Wearable, nel 2019 ne sono state consegnate 336 milioni di unità

Tecnologia

Con una quota di mercato del 31,7% è Apple a trainare le vendite nel settore. Lo scorso anno l’azienda di Cupertino ha venduto 106,5 milioni di dispositivi indossabili, un incremento notevole rispetto ai 48 milioni del 2018 

Il successo dei dispositivi indossabili, noti anche come Wearable, sembra non conoscere limiti. Dall’ultimo report stilato dall’agenzia di analisi Idc, emerge che nel corso del 2019 sono state consegnate 336,5 milioni di unità di questi device, una crescita dell’89% rispetto al 2018. Questo mercato, composto perlopiù da smartwatch, bracciali per il fitness, auricolari e cuffie senza fili, è dominato da Apple, che ne detiene quasi un terzo (31,7%).
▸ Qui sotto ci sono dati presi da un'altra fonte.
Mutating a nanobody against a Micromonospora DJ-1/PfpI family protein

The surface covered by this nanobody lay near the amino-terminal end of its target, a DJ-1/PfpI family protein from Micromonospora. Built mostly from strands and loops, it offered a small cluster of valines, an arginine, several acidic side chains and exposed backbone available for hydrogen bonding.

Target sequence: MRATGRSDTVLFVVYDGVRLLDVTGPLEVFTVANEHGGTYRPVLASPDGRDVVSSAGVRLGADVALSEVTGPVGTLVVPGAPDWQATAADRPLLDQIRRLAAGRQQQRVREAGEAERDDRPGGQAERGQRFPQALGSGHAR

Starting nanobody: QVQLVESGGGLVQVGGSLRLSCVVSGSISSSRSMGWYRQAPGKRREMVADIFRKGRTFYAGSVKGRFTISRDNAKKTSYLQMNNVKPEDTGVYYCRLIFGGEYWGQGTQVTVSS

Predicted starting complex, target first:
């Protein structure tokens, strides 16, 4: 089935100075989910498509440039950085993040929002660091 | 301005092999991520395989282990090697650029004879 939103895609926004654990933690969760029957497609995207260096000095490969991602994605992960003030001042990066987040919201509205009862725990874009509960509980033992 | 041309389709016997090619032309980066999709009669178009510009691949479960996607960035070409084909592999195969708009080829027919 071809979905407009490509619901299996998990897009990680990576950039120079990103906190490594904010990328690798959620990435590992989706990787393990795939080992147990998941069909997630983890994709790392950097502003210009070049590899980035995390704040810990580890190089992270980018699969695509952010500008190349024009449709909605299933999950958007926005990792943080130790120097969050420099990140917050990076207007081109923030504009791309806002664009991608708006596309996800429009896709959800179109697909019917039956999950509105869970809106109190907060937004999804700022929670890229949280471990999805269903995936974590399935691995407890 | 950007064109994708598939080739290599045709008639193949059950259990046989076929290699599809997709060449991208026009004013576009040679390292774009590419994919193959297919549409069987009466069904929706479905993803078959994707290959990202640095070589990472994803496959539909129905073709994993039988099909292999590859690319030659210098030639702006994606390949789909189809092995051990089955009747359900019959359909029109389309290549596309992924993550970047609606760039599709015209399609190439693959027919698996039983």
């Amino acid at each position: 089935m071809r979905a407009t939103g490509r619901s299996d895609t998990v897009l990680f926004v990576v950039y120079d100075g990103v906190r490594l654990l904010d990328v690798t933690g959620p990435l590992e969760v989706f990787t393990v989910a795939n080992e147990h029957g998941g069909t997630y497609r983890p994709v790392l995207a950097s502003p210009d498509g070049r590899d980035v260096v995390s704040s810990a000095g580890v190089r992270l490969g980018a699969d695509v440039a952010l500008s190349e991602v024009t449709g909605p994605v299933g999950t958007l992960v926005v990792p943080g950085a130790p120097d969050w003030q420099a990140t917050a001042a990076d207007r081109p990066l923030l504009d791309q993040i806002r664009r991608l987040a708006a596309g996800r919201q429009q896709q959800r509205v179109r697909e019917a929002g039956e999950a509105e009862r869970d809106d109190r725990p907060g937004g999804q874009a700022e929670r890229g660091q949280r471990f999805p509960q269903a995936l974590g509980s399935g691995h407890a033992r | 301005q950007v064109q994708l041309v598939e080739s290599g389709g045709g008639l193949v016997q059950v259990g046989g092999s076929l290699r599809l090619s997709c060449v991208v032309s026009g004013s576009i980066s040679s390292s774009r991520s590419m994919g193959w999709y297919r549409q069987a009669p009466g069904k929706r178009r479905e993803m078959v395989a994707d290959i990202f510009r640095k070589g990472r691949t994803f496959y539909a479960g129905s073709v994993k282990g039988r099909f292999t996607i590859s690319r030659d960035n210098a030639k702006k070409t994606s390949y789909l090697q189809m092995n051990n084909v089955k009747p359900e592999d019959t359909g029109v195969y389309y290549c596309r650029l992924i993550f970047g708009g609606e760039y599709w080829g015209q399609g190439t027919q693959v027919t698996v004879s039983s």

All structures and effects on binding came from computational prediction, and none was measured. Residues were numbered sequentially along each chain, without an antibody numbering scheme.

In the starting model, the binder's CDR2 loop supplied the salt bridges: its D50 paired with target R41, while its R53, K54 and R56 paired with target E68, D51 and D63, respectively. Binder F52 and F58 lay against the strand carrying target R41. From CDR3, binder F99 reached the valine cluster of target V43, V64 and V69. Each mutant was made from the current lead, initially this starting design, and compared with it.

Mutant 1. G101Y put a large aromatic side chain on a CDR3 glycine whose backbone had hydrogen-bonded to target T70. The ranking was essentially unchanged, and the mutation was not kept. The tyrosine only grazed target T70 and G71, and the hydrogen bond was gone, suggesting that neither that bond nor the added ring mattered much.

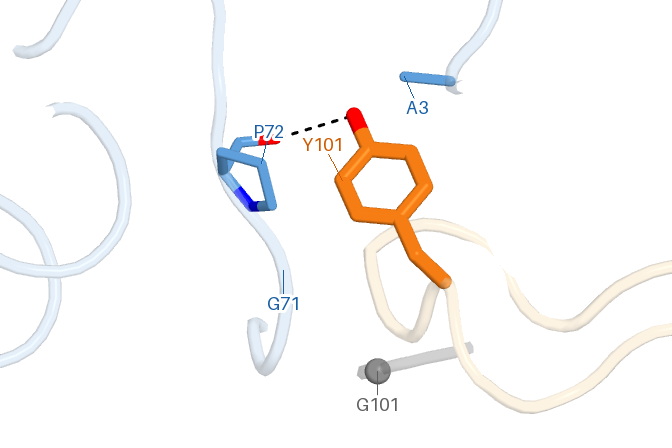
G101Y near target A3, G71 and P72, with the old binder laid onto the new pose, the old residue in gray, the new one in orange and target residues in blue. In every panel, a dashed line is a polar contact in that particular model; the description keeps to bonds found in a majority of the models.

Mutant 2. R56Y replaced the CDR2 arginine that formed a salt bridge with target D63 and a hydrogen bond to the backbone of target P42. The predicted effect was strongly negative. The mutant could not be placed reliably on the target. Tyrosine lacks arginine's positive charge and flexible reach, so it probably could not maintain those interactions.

Lo scorso anno, infatti, il colosso di Cupertino ha più che raddoppiato i suoi volumi, arrivando a consegnare 106,5 milioni di pezzi tra Apple Watch, AirPods e prodotti a marchio Beats, contro i 48 milioni del 2018.

Il resto della classifica

Sul secondo gradino del podio c’è Xiaomi che, grazie anche al successo dei suoi bracciali per il fitness, ha consegnato 41,7 milioni di dispositivi nel 2019 (una crescita del 79% rispetto al 2018). Medaglia di bronzo per Samsung: lo scorso anno l’azienda ha venduto 30,9 milioni di unità, segnando una crescita del 153%. Fuori dal podio Huawei a 27,9 milioni (+149%) e Fitbit a 15,9 milioni (+15%).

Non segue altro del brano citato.